Second, a meaningful strategy has to be produced within a realistic assessment of the resources available. It is easy to make lists, but choices have to be made to fit what’s possible. A fatal flaw of Johnson’s national infrastructure strategy was that it was an expansive list without a realistic budget. Before long, promised transport improvements had to be pared back in an ad-hoc manner under the ever-present realities of “affordability”. In addition to railways and strategic roads there are large demands for funding for bus services and a backlog of local road maintenance.
The third requirement is a view on the range of future needs to be met, including how Britain’s demography, industrial structure and locations of activity may change. We also need an analysis of how the consequential demands on the system might be managed in response to things like climate change policy, system capacity, crowding and congestion.
Slavishly providing the infrastructure to meet whatever demands might be predicted to come along—also known as “predict and provide”—is a policy approach that has been questioned for years (though this is exactly what HS2 was). But it is simplistic to argue, as some do, that because policies such as the shift to a net zero economy may imply that we cannot allow the full predicted growth in road traffic to take place, that we must not provide any extra capacity. This would be a recipe for the worsening of crowding and congestion. Propositions about the need to reduce traffic growth and for people and industry to change their mode of travel are plentiful, but realistic discussions of how that is going to be achieved are a rarity. Improving bus and rail services is an important part of this, but the reality is that, at a feasible cost to the public purse, their contribution can only be very limited. If it is not to be by some form of physical rationing (poor service, crowding, congestion: always second-best mechanisms) it must be by substantial increases in fuel duty or other charges to use the road.
Changes in policy on pricing and taxation should be at the heart of transport strategy, but they are rarely discussed. Ministers are reluctant to engage, ducking the matter on the grounds that it is subject to Treasury fiscal policy. Government as a whole finds the topic all too difficult and sets national train fares and road fossil-fuel duties in ways that are politically convenient. The determination of demand to be served, pricing, taxation, revenues and funding, and the infrastructure capacity to be provided, should all be discussed as one piece—but they never are. A future national government will have to take a position on transport taxation and pricing in the context of the general fiscal situation, not least because the national policy of electrifying road transport implies a loss of £10 to £15bn per year of fuel duty revenues by 2035.

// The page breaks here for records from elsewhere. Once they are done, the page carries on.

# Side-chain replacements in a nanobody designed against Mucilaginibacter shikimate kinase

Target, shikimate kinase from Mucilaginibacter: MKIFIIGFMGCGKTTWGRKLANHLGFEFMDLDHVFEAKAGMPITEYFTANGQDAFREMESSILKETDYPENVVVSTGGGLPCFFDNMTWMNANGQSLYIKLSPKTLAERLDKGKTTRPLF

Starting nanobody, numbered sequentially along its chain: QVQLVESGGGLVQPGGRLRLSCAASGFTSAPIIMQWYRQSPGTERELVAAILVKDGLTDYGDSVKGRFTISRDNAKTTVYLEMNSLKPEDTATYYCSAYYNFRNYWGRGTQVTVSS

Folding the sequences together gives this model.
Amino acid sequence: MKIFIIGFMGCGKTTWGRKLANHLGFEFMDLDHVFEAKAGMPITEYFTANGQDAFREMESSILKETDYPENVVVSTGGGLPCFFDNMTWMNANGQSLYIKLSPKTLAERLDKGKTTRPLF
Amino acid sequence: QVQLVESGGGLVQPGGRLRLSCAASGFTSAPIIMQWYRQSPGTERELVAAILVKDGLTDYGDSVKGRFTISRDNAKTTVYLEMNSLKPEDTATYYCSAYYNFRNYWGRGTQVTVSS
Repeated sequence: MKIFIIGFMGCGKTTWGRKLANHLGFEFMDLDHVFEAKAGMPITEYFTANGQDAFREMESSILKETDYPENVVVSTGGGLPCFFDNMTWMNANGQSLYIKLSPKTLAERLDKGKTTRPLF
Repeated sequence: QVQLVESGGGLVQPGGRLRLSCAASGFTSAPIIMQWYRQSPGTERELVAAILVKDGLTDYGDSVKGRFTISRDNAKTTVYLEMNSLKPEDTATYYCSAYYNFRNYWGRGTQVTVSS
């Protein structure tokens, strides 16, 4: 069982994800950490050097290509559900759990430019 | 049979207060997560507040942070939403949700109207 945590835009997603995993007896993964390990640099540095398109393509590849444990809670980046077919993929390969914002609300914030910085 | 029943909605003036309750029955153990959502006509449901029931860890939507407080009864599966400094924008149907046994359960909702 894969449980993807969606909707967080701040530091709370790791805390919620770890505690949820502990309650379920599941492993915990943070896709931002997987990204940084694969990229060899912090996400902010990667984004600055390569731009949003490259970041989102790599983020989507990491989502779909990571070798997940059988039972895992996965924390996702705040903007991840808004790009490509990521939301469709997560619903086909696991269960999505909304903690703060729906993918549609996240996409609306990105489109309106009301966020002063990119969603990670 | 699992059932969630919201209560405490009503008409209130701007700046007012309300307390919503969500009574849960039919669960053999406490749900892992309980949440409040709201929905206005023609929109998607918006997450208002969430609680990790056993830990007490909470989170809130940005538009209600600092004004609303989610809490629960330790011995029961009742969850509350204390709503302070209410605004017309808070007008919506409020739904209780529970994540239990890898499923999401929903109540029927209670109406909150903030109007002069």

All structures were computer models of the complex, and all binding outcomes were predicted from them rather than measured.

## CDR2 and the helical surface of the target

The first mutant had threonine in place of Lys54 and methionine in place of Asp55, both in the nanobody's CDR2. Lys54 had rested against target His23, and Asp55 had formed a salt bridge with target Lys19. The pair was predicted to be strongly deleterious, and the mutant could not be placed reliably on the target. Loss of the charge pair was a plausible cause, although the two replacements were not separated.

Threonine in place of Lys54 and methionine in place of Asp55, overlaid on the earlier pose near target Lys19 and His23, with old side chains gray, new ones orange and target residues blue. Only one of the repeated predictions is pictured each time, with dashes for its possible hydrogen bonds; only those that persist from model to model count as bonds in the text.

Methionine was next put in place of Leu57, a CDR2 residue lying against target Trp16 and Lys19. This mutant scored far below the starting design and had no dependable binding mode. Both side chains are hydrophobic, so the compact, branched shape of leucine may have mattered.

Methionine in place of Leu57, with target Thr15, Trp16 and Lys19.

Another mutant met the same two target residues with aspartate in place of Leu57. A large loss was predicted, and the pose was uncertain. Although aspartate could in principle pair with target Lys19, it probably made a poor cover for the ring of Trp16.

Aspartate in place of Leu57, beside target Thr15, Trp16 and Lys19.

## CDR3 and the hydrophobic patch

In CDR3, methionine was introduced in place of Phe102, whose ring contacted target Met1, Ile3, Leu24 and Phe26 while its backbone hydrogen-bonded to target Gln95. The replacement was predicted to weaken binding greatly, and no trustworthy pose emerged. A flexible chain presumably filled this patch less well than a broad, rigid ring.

Clarity on overall transport strategy is more urgent than rail reform. Whatever the next government decides, the present system will have to be made to work as well as possible. Indeed, there is a risk that struggling for years with ill-defined rail reform is distracting everybody’s attention from the real problems that railway policy will continue to face. In the meantime, most rail passengers will loyally continue to try to reach their destinations in spite of the quality of service being poorer than they, and the taxpayer, have a right to expect.